El triunfo de Louis no sirvió de mucho para detener a los nazis. Un año después había guerra. Joe se enroló en el ejército, y Schmeling también: después de su derrota había perdido los favores del régimen; lo enrolaron como paracaidista, a pesar de tener cuarenta y un años. Mientras del lado aliado Joe iba de campamento en campamento haciendo exhibiciones, Schmeling (según partes nazis) fue herido en las costillas “combatiendo bravíamente en el frente de Creta”. El inefable Curzio Malaparte, que ya se estaba pasando de bando en esa época, reveló que era una mentira de Goebbels para ocultar lo sucedido en realidad: Schmeling se había quebrado las costillas en su primer lanzamiento, no llegó a pisar siquiera el campo de batalla; lo encontraron y recogieron los camilleros, perdido entre las piedras de una ladera, después del combate.

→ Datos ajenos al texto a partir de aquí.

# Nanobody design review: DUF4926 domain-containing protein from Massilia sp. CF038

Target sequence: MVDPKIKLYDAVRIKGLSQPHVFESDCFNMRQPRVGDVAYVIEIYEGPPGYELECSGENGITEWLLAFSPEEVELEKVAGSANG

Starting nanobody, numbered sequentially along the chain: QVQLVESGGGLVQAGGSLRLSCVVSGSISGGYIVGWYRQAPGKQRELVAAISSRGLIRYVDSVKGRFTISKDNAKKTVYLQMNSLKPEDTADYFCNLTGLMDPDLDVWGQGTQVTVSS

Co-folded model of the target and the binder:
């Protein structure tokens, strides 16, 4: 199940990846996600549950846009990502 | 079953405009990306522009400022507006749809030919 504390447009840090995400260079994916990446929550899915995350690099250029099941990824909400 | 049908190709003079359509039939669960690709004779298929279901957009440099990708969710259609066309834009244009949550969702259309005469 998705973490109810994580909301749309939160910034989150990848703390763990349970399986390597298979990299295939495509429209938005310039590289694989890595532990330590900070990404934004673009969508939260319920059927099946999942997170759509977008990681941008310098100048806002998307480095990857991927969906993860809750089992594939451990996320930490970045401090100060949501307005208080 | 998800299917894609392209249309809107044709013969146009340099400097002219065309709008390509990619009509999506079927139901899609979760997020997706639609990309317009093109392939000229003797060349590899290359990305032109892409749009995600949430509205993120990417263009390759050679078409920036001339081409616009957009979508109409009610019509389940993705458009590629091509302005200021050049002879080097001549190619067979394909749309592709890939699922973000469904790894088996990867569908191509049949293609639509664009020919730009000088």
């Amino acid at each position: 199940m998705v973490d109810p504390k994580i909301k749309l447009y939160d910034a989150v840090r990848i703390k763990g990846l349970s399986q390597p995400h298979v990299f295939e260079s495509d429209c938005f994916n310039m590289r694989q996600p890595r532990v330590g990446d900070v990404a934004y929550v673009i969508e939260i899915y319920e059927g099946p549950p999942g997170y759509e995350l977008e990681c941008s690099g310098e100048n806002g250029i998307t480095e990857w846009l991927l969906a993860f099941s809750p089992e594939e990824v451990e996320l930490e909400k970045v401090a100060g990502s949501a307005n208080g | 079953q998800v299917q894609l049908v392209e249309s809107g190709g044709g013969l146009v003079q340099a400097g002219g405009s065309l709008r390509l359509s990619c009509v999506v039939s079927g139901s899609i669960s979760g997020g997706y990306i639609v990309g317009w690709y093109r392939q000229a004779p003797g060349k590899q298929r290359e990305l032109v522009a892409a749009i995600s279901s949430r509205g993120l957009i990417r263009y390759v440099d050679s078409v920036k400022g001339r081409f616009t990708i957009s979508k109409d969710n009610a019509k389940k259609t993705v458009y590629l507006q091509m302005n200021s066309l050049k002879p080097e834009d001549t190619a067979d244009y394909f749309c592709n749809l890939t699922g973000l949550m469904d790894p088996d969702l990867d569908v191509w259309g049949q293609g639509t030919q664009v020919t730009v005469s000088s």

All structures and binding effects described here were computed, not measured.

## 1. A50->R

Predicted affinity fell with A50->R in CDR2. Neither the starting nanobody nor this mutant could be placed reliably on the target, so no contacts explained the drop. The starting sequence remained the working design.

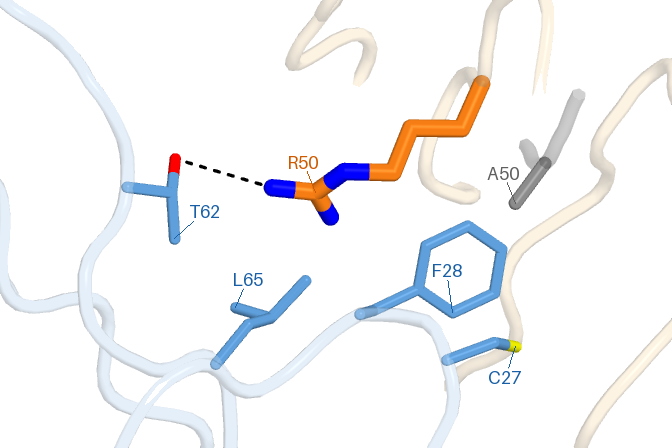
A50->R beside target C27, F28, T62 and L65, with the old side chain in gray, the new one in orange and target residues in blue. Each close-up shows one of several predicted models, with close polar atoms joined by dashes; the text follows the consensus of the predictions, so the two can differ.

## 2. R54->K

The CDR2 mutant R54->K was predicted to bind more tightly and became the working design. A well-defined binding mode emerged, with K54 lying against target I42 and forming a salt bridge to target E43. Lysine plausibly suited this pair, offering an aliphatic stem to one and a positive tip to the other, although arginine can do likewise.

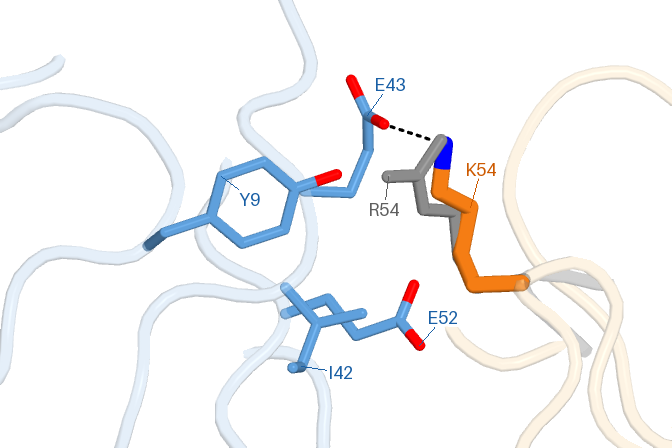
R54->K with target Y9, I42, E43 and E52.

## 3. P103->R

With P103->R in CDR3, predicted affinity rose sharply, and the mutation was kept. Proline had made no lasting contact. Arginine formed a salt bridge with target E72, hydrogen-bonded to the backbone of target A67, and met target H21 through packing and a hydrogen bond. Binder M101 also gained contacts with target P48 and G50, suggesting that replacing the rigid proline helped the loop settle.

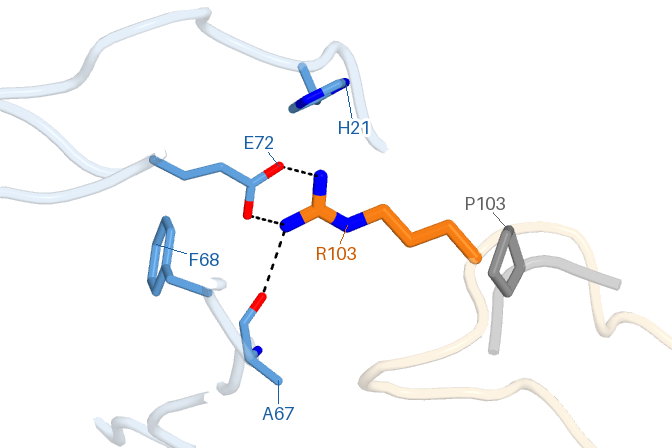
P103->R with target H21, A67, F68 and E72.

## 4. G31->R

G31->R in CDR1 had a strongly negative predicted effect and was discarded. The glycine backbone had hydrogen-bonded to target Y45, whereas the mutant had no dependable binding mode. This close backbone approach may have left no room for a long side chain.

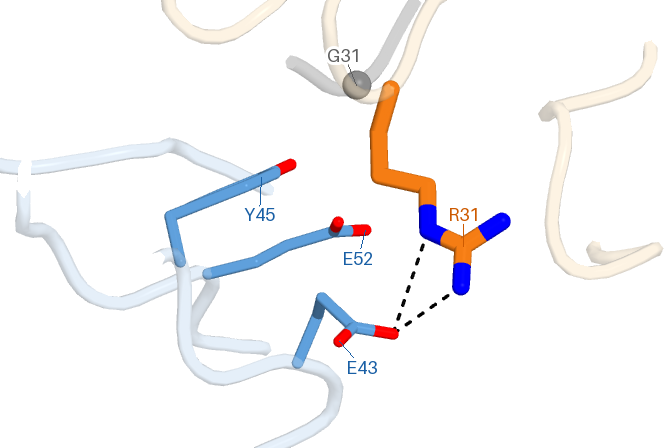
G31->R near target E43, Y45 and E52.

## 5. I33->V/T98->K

El mismo Schmeling lo reconoció después de la guerra: “Si decía algo antes, me hubieran fusilado”. Con el mismo don para el trato social que le había servido para brillar en los tiempos de Weimar y en los primeros tiempos del Reich, el buen Max logró convertirse en uno de los pilares de la nueva Alemania en la posguerra. Se encargó de que los diarios recordaran al mundo que nunca se había afiliado al partido nazi, que tuvo la temeridad de rechazarle una daga de plata a Hitler y que, durante la Noche de los Cristales Rotos, salvó a dos niños judíos hijos de un amigo, escondiéndolos en su cuarto de hotel, y luego ayudándolos a salir del país (uno de ellos terminaría sus días como dueño del elefantiásico casino Sands de Las Vegas). En 1946 logró conseguir la franquicia de la CocaCola para toda Alemania. Moriría millonario a los noventa y nueve años.
Desde su mansión en Hamburgo asistió a la extraordinaria continuación de la carrera pugilística de su rival al otro lado del Atlántico. Hasta la fecha de su primer retiro en 1949, Joe Louis ganó 60 peleas, 51 de ellas por nocaut, hizo veinticinco defensas triunfales de su corona (un récord hasta el día de hoy) y sólo perdió una vez, con Schmeling, hasta que tuvo la mala idea de volver al ring en 1951 y sufrir el otro nocaut de su carrera, contra Rocky Marciano. De ahí en adelante fue todo barranca abajo para él: estafas, persecución del fisco (aunque en tiempos de guerra había donado al gobierno la bolsa completa de dos de sus defensas del título), drogas, alcohol, problemas de salud, triste final como portero en el Caesars de Las Vegas.
El mito dice que Schmeling y Joe Louis se mantuvieron amigos toda la vida. Es cierto que el alemán pagó las cuentas del hospital y del sepelio de su colega, pero hay quien dice que los pasaba después como gastos de promoción. Se ve que había aprendido de sus patrones de la Coca-Cola, que lo habían elegido como portavoz por encima del hombre que lo había vencido y que, ya retirado, no era el símbolo que querían que se identificara con su producto.